这位保家卫国,于战场厮杀浴血的老将军心底痛呼一声,“这小子,怎么还是这样?”
他老眼清亮而凛然地盯着白渊,道:“殿下,叫我老施主?”
白渊却忽地一挥手道:“外公,请。”
华孤鸿愣了下,觑眼看着他,实在不知道自家外孙葫芦里卖的什么药,怎么又突然改口了。
这到底是咋回事啊?
白渊道:“我每日祭拜白玉如来,焚香沐浴,诵经拜佛,虽在闹市,却犹如隐居,身虽未出家,心却已出世,所以母妃对我而言却是女施主,外公对我而言便是老施主。”
华孤鸿听得头大。
敢情外孙这“佛瘾”还没消...
他心底忽地生出一种“要不,挥兵南下,让十万铁骑踏向南国,灭了那四百八十四佛寺”的冲动。
但他和华妃一样,极其善于在眼前这个外孙身上挑优点。
很快,他想到这外孙居然还叫了他“外公”,而从前是不叫的,这就又开心起来,心底暗暗道:“渊儿比之以前已经有了巨大的进步,这就很好了!
一口吞不下一个胖子,慢慢来,慢慢来便是了...”
于是,他也不生气了,笑呵呵地入座,然后问:“那你第二声为何又叫我外公?”
白渊坐在他身侧,然后微微仰头,开始娓娓道来。
“今年年初,深冬腊月,我曾去荒山,意图以这入世之身合了出世之心,从今长伴青灯古佛,再不问世事繁琐,然而...我病了。”
华孤鸿点点头。
一旁的曹沁却未入座,只是站在老将军身后,犹如一尊冰冷的雕像,时刻维持着清醒和冷静。

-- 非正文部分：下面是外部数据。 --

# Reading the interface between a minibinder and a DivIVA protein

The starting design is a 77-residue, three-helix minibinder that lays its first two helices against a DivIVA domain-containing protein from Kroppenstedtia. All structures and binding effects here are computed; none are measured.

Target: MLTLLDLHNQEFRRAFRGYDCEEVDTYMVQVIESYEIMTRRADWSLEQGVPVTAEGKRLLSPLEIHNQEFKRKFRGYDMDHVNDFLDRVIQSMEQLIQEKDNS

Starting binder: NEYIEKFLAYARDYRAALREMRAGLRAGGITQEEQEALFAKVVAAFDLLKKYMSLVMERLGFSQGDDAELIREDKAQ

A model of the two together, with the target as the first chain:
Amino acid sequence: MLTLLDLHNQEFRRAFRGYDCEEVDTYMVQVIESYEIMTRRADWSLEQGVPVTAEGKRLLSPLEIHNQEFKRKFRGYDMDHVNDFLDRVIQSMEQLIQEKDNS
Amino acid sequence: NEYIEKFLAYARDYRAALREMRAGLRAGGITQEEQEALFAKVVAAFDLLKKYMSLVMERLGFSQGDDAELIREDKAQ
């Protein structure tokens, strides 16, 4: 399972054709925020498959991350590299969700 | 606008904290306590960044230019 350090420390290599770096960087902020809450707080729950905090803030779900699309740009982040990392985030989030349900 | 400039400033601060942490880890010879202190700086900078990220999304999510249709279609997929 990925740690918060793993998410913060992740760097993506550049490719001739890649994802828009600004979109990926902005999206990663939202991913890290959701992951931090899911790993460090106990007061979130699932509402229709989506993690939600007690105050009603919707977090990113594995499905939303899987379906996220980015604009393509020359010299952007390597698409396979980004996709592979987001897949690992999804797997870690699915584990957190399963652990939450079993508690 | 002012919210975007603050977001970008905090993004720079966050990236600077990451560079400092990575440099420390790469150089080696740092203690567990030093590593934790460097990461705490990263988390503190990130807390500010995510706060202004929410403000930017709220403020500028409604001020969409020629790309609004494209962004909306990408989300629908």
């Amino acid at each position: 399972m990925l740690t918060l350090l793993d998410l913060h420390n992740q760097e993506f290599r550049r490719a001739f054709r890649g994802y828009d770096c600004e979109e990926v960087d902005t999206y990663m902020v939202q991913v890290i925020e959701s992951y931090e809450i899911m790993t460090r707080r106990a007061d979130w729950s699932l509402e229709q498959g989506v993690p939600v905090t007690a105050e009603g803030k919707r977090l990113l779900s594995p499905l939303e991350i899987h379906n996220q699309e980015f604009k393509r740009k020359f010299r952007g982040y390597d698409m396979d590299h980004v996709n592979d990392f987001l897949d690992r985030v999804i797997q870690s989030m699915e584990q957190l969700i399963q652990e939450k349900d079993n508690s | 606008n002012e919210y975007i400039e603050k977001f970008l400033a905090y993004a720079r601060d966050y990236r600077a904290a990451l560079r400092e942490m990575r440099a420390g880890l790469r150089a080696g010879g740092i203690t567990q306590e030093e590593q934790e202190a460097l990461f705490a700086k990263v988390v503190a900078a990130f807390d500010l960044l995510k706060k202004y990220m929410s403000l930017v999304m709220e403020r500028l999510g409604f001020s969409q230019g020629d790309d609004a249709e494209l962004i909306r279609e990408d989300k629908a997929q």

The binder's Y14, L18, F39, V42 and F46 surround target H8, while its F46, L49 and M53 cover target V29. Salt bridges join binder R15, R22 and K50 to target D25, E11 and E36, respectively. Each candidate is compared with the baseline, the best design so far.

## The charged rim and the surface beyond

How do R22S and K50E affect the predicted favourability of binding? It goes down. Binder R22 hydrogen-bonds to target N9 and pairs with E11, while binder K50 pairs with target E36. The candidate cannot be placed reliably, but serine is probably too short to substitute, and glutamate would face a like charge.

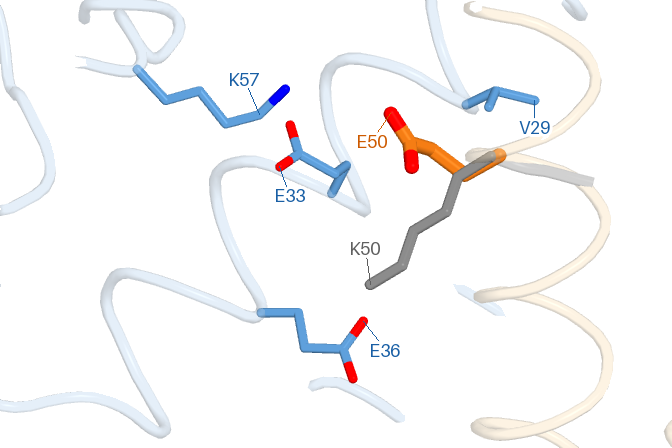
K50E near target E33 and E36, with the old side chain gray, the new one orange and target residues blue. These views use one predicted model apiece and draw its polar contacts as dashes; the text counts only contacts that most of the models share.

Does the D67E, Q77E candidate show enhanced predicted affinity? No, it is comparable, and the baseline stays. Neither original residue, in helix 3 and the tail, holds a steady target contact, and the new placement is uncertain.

小郡主则是早就完成了“换脸大法”,在一旁显得又温柔又贤淑,秋水般的眸子里含情脉脉,十秒里倒有七八秒在看着白渊,显得格外的绿茶。
曹沁在专心听着,她早就听闻这六殿下的荒唐之名,今日一见,果真是名副其实。
小郡主也在听着,之前演练快结束时,白渊说他想到了一个能够加深效果的故事,但时间紧急那时便没说,所以小郡主心底是比较好奇的,这小小仆人能够说出什么故事?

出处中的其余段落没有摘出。